ENTRIES SUPPLIED:

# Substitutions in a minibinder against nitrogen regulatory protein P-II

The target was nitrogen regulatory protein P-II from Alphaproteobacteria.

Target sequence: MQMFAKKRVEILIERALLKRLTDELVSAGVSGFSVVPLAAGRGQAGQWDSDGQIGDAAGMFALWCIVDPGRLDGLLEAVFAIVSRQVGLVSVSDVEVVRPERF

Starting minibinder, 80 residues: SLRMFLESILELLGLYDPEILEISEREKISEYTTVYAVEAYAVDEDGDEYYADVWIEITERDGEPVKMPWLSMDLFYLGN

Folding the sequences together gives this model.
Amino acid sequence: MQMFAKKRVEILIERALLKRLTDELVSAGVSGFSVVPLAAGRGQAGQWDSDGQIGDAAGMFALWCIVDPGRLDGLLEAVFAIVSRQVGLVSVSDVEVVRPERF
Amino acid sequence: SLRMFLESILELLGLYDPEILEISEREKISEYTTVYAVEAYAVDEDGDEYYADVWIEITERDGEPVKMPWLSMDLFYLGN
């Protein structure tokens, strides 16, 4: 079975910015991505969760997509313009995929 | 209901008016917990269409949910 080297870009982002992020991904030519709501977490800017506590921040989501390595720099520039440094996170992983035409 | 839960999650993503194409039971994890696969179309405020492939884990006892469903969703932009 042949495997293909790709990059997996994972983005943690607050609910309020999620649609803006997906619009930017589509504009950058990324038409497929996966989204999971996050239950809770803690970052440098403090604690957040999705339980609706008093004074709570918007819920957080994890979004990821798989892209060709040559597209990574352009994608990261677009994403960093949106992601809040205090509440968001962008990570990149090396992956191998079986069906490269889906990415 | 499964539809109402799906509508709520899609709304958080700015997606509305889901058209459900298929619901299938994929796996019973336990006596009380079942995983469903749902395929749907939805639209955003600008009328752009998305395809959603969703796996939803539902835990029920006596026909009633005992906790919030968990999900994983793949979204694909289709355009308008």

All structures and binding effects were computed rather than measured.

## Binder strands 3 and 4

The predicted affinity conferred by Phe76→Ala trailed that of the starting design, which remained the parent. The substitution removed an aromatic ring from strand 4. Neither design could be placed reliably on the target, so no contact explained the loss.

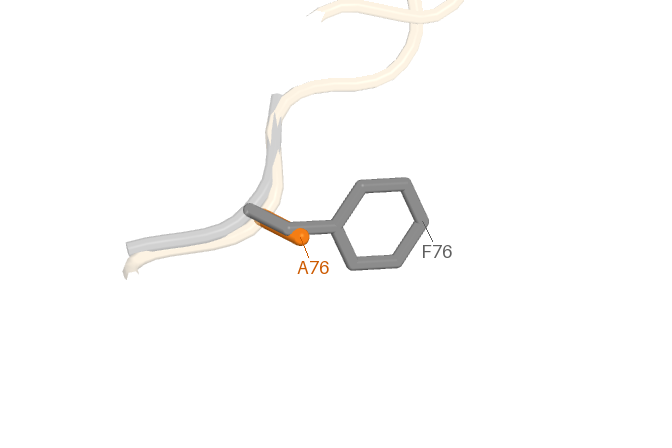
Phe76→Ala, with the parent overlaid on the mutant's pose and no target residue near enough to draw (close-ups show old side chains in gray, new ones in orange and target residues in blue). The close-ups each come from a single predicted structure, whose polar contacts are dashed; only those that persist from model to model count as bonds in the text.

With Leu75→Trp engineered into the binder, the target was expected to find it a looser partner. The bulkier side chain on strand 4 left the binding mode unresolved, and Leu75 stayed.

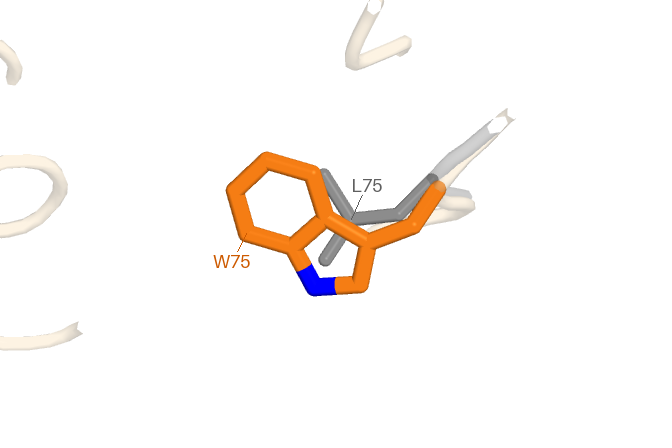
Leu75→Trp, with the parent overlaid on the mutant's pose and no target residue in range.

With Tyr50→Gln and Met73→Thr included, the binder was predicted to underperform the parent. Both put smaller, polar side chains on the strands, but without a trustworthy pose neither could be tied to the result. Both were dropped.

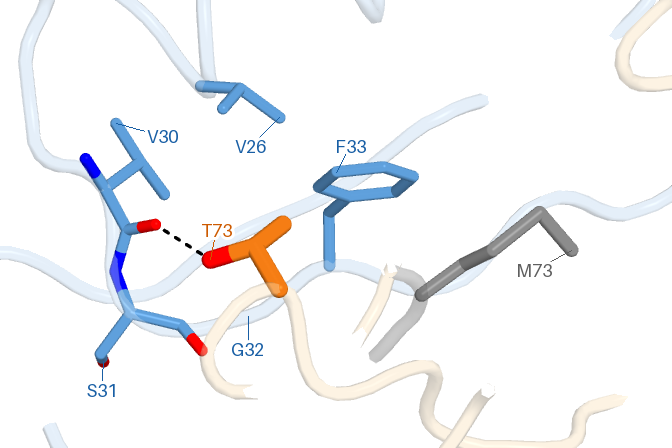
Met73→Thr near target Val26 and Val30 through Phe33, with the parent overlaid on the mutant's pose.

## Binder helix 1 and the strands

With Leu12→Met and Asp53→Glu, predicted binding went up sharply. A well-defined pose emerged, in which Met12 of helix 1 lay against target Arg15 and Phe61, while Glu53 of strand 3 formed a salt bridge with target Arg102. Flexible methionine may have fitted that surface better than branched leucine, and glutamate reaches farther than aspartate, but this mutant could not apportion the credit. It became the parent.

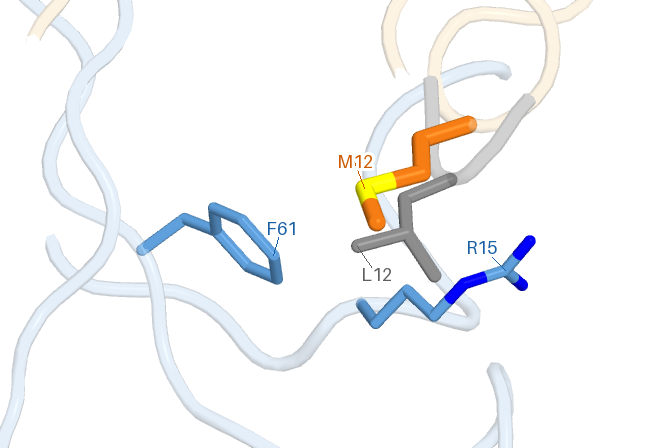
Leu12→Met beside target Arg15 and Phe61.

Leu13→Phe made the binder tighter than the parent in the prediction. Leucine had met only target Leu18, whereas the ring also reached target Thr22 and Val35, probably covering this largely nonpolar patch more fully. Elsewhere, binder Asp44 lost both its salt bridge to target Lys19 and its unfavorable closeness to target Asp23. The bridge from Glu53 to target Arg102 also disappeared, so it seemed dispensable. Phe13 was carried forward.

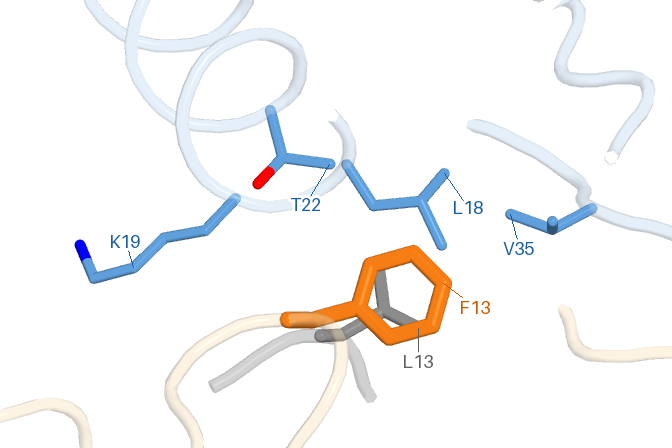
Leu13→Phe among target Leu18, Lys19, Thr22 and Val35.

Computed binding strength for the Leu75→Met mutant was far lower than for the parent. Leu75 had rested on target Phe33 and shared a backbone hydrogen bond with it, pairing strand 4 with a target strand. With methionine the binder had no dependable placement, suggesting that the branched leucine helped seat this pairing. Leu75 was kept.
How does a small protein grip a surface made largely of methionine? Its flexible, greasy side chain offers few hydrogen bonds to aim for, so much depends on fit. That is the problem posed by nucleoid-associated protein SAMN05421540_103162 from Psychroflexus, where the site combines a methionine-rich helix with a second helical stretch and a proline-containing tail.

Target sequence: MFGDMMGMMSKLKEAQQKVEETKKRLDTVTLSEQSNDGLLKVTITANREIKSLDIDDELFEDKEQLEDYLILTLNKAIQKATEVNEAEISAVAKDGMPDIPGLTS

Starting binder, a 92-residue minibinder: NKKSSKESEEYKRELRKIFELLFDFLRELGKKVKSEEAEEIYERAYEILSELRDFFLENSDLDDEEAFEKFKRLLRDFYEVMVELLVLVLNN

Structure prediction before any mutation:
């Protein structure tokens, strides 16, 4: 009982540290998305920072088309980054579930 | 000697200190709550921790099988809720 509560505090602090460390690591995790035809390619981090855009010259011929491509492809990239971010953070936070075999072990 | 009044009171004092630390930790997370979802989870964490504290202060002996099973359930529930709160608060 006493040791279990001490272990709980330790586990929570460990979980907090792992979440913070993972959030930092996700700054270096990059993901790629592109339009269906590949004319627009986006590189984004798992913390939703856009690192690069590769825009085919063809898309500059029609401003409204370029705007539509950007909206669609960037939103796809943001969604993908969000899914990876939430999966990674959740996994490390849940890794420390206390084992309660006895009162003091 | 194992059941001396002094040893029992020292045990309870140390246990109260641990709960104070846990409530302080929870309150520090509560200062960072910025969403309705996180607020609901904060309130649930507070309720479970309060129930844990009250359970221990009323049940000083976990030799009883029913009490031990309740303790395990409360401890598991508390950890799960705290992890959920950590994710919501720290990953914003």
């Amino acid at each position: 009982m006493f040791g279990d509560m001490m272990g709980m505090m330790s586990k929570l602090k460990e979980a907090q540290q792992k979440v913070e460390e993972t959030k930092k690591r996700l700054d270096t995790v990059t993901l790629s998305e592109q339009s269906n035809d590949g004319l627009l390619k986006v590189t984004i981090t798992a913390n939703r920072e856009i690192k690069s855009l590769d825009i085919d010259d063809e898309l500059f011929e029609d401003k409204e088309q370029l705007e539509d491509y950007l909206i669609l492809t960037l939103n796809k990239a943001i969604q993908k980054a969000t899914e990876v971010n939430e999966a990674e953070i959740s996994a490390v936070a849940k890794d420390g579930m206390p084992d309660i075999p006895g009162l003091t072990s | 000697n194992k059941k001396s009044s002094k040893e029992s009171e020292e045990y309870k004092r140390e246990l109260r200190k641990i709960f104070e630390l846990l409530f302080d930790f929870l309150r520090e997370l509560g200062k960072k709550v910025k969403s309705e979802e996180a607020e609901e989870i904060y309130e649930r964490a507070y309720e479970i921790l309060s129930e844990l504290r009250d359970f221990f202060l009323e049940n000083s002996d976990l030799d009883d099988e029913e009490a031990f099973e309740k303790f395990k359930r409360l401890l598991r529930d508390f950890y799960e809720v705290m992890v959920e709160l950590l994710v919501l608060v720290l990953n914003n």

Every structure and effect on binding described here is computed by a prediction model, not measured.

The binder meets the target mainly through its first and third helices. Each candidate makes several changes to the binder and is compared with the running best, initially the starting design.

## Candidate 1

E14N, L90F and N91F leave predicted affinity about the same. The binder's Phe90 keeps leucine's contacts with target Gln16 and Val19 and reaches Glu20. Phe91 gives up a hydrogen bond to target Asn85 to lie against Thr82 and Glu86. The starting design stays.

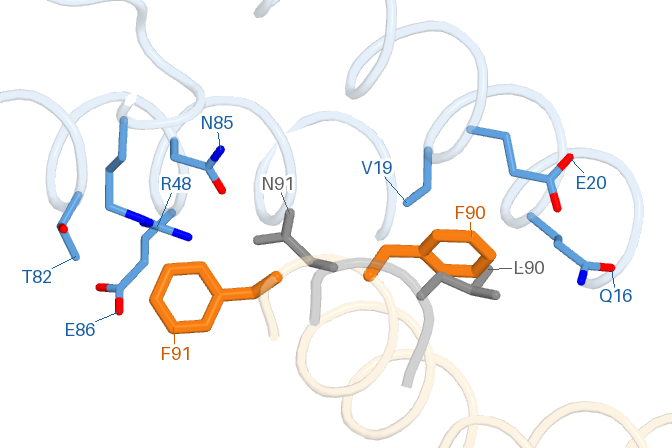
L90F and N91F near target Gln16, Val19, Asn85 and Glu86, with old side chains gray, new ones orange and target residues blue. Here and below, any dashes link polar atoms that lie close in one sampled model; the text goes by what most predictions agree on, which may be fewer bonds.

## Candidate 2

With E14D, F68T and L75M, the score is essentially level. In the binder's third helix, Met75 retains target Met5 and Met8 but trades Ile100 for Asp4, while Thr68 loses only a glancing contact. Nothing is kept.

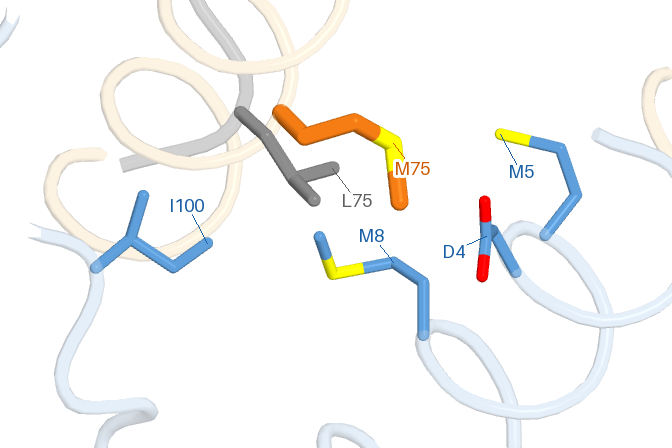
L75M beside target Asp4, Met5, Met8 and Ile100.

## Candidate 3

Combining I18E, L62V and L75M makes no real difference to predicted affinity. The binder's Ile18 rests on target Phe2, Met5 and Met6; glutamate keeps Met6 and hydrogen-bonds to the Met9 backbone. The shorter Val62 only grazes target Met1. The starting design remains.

DIRECTIONS FOR THIS TASK:
What is needed is an exact printout of every line from the one with "L75M beside target" through the end of the data, including both, and nothing more.

SOLUTION TO THIS PROBLEM:
L75M beside target Asp4, Met5, Met8 and Ile100.

## Candidate 3

Combining I18E, L62V and L75M makes no real difference to predicted affinity. The binder's Ile18 rests on target Phe2, Met5 and Met6; glutamate keeps Met6 and hydrogen-bonds to the Met9 backbone. The shorter Val62 only grazes target Met1. The starting design remains.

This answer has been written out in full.